Berberine suppressed pro‐inflammatory cytokines production and enhanced anti‐inflammatory cytokines production in splenocytes and lymph nodes from experimental autoimmune encephalomyelitis (EAE) mice. Splenocytes and lymph nodes from immunized mice from all groups (24 mice) were isolated on Day 25 postimmunization and restimulated with myelin oligodendrocyte glycoprotein (MOG)_35–55 (20 μg/ml) for 72 h.

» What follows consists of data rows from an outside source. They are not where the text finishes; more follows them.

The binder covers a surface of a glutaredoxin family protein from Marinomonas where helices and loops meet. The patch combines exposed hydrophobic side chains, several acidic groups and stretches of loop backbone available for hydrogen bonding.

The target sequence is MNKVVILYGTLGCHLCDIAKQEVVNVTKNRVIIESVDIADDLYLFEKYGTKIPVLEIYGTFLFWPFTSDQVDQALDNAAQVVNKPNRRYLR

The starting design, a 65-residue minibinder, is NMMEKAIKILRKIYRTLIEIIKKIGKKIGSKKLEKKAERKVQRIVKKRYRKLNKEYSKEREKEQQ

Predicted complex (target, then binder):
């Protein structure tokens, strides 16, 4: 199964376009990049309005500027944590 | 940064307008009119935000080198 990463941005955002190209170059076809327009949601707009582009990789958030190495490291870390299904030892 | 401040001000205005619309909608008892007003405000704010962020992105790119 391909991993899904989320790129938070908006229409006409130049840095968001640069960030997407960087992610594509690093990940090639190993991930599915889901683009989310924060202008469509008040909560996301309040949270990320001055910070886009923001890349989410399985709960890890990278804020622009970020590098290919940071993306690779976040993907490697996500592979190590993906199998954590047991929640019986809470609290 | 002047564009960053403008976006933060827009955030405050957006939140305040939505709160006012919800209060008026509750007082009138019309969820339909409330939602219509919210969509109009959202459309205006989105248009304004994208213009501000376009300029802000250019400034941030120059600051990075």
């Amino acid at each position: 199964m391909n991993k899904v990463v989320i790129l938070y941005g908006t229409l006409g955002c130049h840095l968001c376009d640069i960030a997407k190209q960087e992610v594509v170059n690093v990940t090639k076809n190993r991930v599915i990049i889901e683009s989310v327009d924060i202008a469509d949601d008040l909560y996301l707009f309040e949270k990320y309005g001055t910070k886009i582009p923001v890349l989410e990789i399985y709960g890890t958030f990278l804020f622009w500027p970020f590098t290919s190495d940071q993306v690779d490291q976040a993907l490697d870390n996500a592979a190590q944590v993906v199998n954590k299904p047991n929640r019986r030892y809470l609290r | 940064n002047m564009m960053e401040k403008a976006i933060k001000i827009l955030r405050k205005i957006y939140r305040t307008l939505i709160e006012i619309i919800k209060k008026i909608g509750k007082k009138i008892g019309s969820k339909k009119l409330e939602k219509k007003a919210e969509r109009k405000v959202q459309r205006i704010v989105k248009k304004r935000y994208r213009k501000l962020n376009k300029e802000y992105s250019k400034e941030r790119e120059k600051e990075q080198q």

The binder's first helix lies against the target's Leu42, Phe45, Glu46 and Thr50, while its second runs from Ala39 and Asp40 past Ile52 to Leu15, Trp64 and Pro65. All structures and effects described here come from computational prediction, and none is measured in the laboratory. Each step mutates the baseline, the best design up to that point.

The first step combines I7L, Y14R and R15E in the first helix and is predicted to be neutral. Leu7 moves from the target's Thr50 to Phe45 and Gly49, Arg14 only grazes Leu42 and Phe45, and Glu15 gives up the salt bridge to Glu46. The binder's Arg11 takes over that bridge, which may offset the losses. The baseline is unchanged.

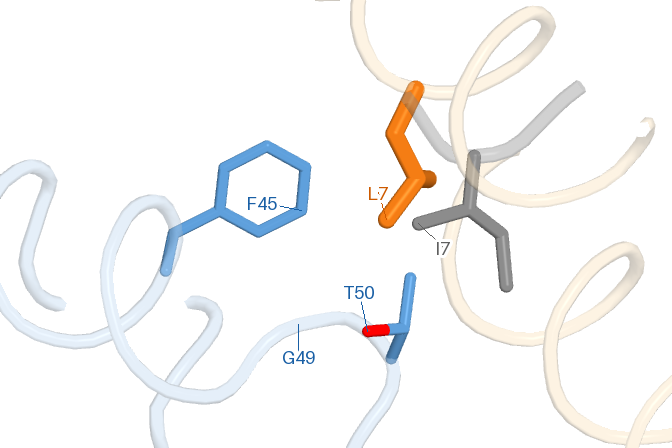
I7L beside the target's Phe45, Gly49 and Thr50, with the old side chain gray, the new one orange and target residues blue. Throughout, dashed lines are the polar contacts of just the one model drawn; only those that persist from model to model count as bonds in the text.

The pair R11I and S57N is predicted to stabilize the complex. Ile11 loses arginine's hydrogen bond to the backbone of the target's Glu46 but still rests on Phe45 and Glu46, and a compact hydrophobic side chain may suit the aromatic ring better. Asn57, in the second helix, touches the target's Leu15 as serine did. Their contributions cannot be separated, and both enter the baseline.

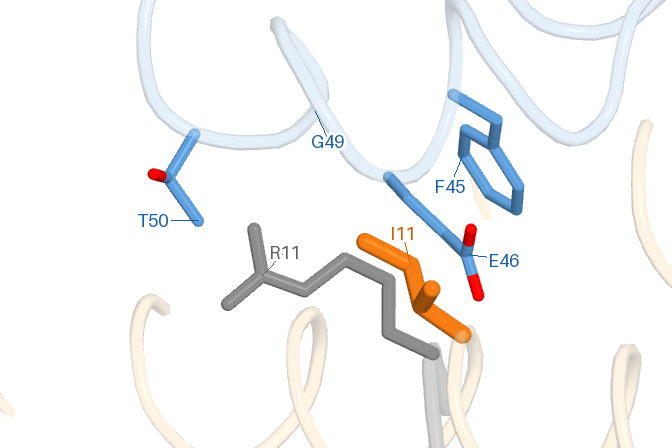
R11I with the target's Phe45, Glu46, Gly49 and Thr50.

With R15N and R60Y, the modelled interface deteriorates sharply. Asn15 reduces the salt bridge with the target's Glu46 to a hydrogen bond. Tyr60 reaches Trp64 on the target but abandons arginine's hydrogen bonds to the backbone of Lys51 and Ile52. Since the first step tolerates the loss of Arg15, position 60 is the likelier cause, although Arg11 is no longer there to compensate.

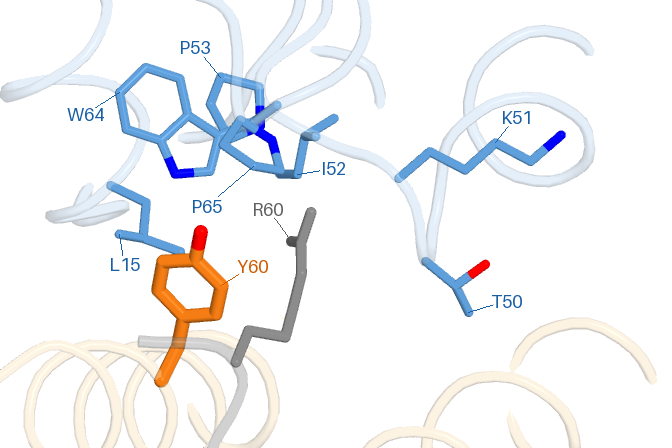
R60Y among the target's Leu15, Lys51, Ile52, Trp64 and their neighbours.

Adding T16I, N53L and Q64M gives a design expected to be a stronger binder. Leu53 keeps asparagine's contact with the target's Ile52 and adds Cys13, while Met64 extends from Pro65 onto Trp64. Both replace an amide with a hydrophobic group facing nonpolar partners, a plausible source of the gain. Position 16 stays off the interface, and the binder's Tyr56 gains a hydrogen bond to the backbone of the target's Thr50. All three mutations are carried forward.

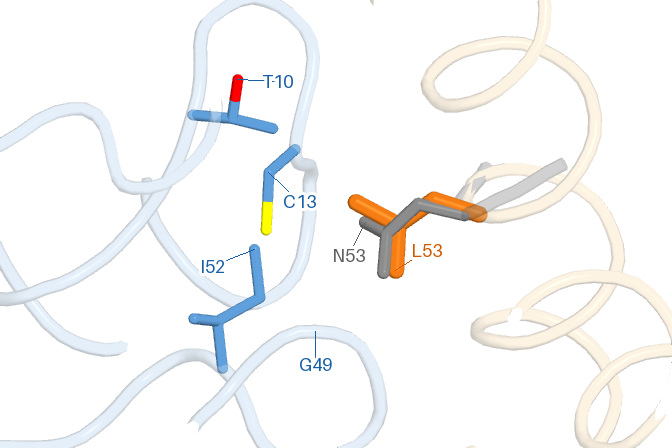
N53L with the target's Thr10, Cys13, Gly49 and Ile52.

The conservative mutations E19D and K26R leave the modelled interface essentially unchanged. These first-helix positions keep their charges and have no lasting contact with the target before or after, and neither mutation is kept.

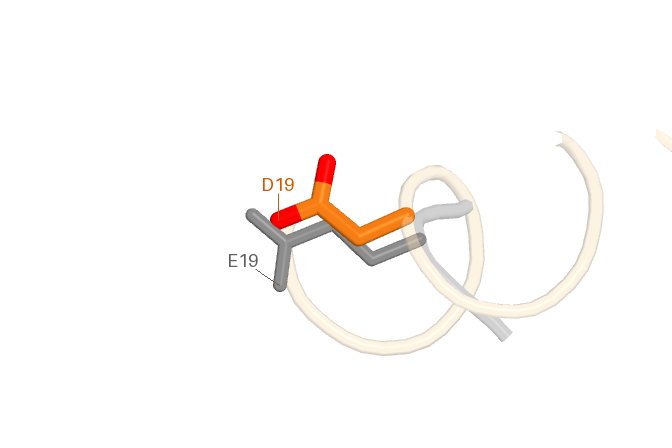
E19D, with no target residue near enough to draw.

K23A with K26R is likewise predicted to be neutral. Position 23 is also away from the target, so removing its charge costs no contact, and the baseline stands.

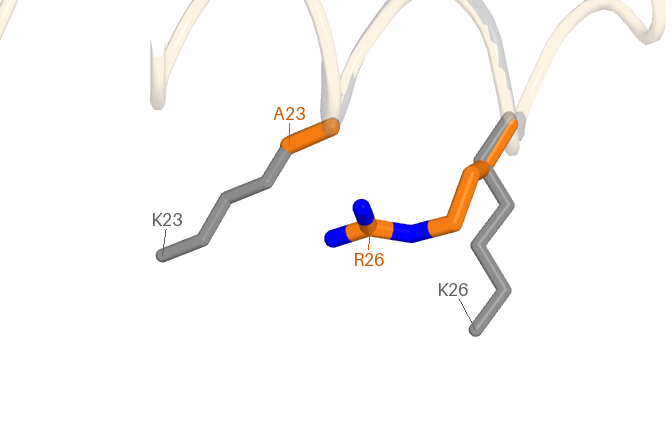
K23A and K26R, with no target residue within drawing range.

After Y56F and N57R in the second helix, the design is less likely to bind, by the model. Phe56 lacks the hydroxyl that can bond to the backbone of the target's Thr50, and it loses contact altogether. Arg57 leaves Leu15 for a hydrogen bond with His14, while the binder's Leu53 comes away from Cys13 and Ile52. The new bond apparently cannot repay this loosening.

Culture supernatants were collected and indicated cytokine levels were measured by ELISA. Cytokine assays were conducted in duplicate wells. (A) Pro‐inflammatory cytokines as IFN‐γ TNF‐α, and IL‐17 ± SEM and (B) anti‐inflammatory cytokines as IL‐4, IL‐10, IL‐27, IL‐33, IL‐35, and TGF‐β were measured from supernatants of cultures from splenocytes and lymph nodes. Results from lymph nodes were similar to splenocytes and data was not shown. *p < .05; ***p < .001 compared with control group. 24 mice were divided into three groups: (1) Control group (CTRL), (2) low‐dose berberine treatment group (T1), and (3) high‐dose berberine treatment group (T2).

Figure 5

Gene expression of cytokines and transcription factors in central nervous system (CNS). On Day 25 postimmunization, brains, and spinal cords were collected and mRNA levels of cytokines and transcription factors were assessed by real‐time quantitative PCR. The assay was run in triplicate and fold change expression of genes was determined compared control group. (A) Th1 and Th17 related cytokines and transcription factors; IFN‐γ, STAT4, T‐bet, IL‐17, STAT3, ROR‐γt, TNF‐α (B) Th2 and Treg related cytokines and transcription factors; IL‐4, STAT6, GATA3, IL‐10, IL‐33, TGF‐β, FoxP3, and PD1. Results were expressed as fold change compared with the control group. ** p < .01; ***p < .001. 24 mice were divided into three groups: (1) Control group (CTRL), (2) low‐dose berberine treatment group (T1), and (3) high‐dose berberine treatment group (T2).